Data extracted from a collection
::::::::

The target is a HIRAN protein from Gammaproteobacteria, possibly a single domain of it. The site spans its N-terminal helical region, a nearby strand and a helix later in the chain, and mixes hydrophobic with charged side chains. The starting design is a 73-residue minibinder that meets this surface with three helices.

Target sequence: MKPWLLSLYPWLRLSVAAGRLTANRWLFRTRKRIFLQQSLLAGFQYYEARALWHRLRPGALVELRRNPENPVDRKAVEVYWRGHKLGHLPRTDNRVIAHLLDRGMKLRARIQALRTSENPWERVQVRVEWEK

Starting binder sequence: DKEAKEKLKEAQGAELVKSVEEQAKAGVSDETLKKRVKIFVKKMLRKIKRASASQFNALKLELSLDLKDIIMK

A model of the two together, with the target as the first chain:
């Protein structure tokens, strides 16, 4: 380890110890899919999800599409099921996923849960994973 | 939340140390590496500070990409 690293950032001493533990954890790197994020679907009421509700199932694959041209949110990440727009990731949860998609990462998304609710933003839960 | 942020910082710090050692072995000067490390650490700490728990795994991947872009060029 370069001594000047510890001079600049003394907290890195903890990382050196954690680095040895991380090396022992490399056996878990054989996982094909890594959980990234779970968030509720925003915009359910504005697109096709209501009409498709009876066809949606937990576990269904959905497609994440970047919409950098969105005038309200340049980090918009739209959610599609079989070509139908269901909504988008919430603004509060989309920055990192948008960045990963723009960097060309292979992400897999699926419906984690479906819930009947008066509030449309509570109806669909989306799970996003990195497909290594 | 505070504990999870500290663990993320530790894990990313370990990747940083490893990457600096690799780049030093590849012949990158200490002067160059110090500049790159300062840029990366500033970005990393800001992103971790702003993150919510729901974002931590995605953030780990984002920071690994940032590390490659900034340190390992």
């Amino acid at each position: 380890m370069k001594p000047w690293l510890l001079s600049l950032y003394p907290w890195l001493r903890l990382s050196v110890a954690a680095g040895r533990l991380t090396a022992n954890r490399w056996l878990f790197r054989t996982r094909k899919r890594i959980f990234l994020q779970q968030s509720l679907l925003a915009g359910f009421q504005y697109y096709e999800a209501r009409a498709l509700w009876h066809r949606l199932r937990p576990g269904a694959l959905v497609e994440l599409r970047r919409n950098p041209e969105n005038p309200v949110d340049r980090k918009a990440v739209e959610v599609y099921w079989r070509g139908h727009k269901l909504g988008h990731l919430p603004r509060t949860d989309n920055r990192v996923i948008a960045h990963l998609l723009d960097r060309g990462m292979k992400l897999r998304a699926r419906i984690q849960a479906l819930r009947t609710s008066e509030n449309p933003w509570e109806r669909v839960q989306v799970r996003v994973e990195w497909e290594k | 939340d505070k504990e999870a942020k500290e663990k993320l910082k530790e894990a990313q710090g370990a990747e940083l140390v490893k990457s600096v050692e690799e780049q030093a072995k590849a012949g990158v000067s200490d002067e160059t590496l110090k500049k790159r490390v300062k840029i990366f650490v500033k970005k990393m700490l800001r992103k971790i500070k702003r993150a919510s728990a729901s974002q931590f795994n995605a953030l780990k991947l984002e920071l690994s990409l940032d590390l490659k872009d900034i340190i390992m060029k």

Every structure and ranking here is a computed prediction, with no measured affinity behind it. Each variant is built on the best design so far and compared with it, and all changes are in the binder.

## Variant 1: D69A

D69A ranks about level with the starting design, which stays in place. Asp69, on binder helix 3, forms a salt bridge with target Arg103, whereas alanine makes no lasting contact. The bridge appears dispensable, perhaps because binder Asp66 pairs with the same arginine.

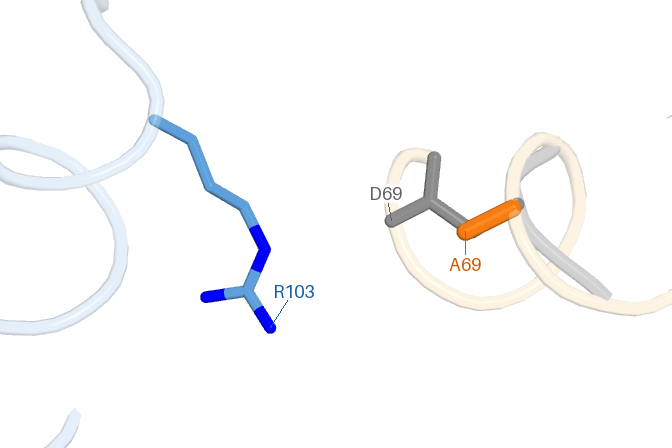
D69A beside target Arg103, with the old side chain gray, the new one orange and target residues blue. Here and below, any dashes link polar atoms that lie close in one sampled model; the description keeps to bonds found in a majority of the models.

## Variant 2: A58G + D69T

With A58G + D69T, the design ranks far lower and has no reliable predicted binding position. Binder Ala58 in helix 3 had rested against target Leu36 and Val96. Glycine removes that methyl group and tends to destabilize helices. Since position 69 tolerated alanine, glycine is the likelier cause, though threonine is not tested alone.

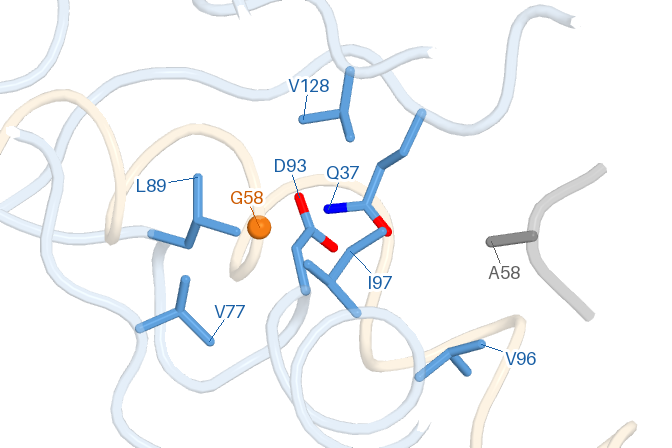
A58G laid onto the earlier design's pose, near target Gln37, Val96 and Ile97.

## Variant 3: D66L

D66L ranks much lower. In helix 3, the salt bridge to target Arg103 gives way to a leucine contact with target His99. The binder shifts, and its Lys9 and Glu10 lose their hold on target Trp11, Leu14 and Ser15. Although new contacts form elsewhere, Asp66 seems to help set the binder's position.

::::::::

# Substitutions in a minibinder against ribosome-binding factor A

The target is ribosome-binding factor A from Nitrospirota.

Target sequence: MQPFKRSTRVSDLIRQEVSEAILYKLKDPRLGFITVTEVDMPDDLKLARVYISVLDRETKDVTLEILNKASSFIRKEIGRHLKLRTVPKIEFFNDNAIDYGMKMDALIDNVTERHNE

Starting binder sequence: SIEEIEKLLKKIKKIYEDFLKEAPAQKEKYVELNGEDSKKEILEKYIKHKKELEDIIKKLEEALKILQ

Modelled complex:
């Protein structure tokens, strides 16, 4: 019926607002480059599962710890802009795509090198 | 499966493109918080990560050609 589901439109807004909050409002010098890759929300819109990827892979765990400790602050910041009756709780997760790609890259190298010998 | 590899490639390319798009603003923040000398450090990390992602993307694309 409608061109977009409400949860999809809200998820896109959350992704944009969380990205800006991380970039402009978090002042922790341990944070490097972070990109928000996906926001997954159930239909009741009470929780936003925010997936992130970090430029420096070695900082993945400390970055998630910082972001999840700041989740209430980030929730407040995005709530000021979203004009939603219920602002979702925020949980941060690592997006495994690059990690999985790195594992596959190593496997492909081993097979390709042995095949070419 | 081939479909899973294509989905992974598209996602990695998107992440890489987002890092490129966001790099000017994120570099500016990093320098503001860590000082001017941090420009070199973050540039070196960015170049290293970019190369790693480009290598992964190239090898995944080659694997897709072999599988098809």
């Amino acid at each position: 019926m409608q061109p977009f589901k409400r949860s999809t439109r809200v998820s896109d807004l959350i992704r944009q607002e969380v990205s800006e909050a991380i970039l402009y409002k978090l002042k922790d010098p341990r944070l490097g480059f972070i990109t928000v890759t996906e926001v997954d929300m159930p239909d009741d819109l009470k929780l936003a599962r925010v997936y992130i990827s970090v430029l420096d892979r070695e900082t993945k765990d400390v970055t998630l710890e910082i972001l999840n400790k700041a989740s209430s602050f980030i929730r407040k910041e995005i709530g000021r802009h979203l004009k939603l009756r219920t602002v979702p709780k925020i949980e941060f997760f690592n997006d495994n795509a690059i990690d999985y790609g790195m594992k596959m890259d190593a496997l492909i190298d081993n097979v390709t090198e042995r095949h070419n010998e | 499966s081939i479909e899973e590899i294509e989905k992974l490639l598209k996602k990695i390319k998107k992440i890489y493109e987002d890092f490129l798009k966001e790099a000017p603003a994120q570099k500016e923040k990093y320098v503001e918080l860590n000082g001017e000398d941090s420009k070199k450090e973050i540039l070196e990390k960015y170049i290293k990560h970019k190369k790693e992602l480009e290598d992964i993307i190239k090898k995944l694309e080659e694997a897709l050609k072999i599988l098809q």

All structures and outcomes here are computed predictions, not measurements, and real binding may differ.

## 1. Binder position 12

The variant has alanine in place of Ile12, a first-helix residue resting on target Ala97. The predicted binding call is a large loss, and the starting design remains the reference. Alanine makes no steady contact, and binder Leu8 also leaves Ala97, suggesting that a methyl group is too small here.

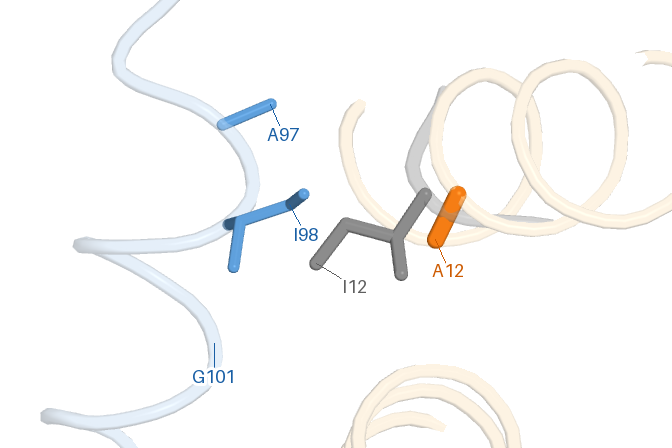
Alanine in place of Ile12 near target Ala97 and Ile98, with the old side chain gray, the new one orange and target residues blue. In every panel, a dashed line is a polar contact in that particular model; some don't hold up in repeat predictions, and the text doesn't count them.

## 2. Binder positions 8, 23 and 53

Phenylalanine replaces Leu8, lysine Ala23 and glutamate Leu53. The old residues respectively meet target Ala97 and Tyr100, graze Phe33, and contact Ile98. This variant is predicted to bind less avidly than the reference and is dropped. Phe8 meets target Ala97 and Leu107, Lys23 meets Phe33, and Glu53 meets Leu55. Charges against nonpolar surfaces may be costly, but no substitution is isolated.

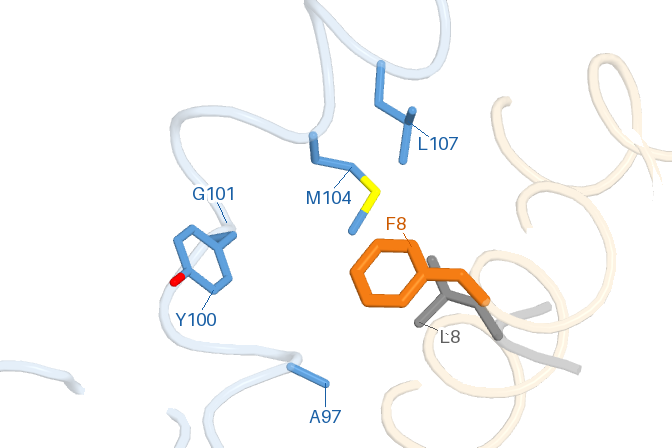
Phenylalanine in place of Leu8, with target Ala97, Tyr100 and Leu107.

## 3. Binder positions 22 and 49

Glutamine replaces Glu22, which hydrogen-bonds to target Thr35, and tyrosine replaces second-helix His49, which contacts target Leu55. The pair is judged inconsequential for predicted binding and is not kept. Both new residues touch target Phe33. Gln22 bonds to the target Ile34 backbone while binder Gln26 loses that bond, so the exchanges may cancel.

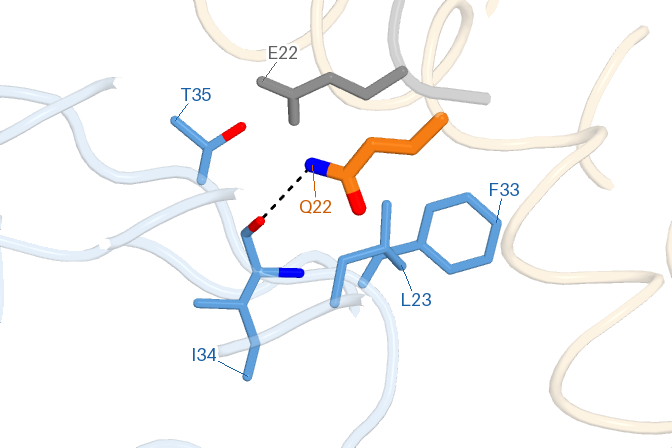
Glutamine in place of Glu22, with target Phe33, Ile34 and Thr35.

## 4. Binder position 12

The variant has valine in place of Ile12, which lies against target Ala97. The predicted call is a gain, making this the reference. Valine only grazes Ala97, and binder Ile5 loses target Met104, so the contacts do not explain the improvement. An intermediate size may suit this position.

::::::::

= WHAT THE TASK REQUIRES =
Only the lines above from the one with "With A58G +" to the one with "D66L ranks much" should be printed, both included and exactly as written; no picture belongs in the copy.

= YOUR SOLUTION =
With A58G + D69T, the design ranks far lower and has no reliable predicted binding position. Binder Ala58 in helix 3 had rested against target Leu36 and Val96. Glycine removes that methyl group and tends to destabilize helices. Since position 69 tolerated alanine, glycine is the likelier cause, though threonine is not tested alone.

A58G laid onto the earlier design's pose, near target Gln37, Val96 and Ile97.

## Variant 3: D66L

D66L ranks much lower. In helix 3, the salt bridge to target Arg103 gives way to a leucine contact with target His99. The binder shifts, and its Lys9 and Glu10 lose their hold on target Trp11, Leu14 and Ser15. Although new contacts form elsewhere, Asp66 seems to help set the binder's position.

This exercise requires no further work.